Soaked Ara Kara Beans and Rye Berries in the Dutch Oven with a Dried Chili.

We planned to have a beans and grain meal for Wednesday, but instead of using the crock-pot or stove, we put the soaked beans and rye berries (from our PVHG CSA) in our dutch oven to bake these lovelies.  We just recently took Lorna Sass’s “Whole Grains, Every Day, Every Way” out from the library.  She often recommends using a dutch oven to cook your whole grains with.  This worked well for our goal to keep the oven cranking.  So into the oven our rye and beans went, along with lots of onion, a dried chili, and a frozen block of barbecue sauce that was leftover from a crockpot barbecue pork meal a while back.
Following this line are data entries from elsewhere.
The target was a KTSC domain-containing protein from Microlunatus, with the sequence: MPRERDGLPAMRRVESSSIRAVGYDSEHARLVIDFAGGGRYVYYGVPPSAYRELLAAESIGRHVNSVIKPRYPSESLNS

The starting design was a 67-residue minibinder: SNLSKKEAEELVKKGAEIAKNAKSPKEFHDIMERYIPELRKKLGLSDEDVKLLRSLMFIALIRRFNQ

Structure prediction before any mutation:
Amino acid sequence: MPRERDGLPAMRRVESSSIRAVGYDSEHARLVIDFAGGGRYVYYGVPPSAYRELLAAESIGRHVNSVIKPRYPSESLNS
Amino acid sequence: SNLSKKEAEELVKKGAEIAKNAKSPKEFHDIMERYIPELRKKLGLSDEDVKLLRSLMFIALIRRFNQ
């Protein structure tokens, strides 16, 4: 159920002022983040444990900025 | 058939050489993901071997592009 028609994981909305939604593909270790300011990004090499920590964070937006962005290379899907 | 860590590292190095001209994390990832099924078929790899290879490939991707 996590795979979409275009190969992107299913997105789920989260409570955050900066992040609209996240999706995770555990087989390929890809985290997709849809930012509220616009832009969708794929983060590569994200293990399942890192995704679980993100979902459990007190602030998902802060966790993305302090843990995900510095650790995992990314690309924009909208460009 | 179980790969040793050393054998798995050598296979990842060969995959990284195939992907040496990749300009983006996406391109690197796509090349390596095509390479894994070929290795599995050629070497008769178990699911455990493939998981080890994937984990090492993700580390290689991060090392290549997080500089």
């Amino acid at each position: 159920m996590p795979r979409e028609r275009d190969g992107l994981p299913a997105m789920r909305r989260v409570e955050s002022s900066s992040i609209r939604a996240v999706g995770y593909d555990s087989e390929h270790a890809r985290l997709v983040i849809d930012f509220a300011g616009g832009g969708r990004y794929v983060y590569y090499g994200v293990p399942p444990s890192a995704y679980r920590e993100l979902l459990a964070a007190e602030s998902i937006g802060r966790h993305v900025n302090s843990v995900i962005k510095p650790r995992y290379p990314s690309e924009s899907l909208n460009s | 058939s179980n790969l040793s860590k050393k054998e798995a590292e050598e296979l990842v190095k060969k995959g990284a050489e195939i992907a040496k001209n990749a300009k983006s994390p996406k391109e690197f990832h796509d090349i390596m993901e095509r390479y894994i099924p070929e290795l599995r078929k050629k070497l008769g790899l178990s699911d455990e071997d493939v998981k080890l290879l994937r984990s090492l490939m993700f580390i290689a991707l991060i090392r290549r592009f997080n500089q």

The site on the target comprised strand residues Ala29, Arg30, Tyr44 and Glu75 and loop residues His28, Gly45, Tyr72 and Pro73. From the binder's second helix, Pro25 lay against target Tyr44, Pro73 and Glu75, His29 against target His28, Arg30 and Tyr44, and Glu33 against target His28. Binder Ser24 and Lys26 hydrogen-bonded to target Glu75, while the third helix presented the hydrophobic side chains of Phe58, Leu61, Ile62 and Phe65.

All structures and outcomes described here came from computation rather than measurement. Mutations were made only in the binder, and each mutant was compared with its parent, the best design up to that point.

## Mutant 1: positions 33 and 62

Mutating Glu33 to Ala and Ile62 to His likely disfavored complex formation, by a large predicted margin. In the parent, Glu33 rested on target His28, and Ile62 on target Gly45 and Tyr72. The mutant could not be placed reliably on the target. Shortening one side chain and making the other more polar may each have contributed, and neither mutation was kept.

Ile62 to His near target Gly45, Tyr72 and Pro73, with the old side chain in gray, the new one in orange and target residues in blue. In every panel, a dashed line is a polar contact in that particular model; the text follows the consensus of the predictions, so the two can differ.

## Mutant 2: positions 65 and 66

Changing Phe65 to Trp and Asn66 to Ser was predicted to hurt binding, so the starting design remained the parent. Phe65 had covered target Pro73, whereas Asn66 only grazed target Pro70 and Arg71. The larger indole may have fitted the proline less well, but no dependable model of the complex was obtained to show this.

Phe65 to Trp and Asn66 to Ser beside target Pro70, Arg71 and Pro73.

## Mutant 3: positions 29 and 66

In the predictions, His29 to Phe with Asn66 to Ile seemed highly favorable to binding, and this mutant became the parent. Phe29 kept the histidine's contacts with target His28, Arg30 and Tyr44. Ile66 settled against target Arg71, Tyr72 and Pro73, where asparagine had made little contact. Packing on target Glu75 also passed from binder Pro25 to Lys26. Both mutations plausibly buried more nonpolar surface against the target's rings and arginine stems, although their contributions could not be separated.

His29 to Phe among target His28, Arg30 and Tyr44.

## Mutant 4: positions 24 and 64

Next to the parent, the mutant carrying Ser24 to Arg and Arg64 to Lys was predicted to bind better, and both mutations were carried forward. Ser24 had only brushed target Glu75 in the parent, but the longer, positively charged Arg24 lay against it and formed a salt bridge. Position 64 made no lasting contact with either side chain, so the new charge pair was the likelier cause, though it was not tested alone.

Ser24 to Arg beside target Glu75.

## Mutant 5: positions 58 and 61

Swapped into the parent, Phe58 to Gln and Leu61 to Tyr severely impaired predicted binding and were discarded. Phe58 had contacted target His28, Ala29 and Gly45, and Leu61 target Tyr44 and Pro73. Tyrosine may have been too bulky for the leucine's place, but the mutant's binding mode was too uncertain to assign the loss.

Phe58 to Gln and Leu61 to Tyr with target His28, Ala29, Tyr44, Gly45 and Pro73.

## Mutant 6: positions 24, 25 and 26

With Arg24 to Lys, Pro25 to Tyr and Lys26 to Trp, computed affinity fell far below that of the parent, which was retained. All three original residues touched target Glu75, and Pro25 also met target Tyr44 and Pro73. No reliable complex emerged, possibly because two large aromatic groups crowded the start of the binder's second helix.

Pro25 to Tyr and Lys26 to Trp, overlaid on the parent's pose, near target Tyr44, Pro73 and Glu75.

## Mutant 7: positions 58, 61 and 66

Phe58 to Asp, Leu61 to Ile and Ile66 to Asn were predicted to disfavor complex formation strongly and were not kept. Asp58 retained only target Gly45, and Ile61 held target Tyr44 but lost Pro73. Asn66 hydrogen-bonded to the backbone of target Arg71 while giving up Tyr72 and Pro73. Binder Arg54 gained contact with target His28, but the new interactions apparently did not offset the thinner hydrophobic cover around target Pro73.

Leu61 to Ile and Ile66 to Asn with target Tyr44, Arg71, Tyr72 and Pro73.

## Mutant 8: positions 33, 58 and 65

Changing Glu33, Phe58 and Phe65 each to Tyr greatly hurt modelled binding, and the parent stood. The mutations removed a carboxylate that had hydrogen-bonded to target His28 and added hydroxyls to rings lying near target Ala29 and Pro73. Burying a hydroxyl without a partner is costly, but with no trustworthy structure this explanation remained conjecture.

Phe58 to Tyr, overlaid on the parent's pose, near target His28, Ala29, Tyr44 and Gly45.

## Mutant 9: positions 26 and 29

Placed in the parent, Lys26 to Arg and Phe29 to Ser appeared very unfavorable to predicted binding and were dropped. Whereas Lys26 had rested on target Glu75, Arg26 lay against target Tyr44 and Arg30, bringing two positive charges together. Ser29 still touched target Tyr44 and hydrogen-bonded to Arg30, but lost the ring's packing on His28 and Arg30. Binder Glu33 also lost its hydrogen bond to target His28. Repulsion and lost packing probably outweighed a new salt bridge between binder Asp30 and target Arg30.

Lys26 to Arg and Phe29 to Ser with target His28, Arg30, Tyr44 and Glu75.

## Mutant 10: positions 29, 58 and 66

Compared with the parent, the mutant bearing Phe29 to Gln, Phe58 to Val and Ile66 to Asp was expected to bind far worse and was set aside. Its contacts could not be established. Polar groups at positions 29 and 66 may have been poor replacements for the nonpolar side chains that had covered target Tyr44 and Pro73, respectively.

The lovely inside of a turnip.

The other part of our meal was to be roasted root veggies with a mustard-roasted garlic sauce.  I popped some garlic into the oven to cook with the beans and rye, and started chopping up root veggies.  I must admit, root vegetables can be beautiful in unexpected ways.

Chopped up root veggies getting ready to be baked.

One thing I have to say about roasting root vegetables.  Often you see root vegetable roasts with the veggies all piled on each other in a heap, roasting away.  Now that is one way to bake them, but the way that we heve begun to prefer is to lay them on  a baking sheet like… cookies I guess.  Don’t stack them, heap them, or let them lay on top of each other.  Just lay them out, uncrowded.  This enables them to cook evenly, while letting them brown, or carmelize, which gives them a delicious flavor, and seems to play down their sometimes bitter flavors.

Roasted root veggies (rutabaga, turnip, daikon radish, carrot) finished and lovely.

I’d recommend you try this sometime, especially if you have a hard time finding uses for root veggies.

Roasted Root Veggies with a Roasted Garlic, Mustard, Maple Syrup and Apple Cider Vinegar Sauce.

You can create a lovely roasted root veggie and dipping sauce side for most winter meals, just use the sauce as the ‘tie in’ to the meal.  The Dipping Sauce for this homey bean meal is simply mashed roasted garlic, mustard, maple syrup, apple cider vinegar, and creole seasoning spices. But you can get really creative.  Red Fire Farm has a great peanut cilantro dip recipe that you could use for any asian meal, or even a meal in itself, or you could make a middle eastern bean puree for a dip for any meal of that leaning, a refreshing vinaigrette for a light meal…. whatever you can think of, really.

Baked Ara Cara Beans and Rye Berries in a barbecue Sauce, served with cilantro.

The beans and rye turned out really deliciously.  We added some salt and cumin, and thawed two cilantro cubes from our freezer to serve on top, and nom!

Our Meal: Roasted Root Veggies (carrot, turnip, gilfeather turnip, daikon radish) with Garlic Mustard Dipping Sauce, and barbecue Ara Kara Beans and Rye Berries.

It was a very tasty and warming meal, and certainly easy.  After dinner, we did not stop there…. we continued roasting things in the oven.

A cute hayden acorn squash, cut in half for roasting

We roasted squashes for the next day’s dinner.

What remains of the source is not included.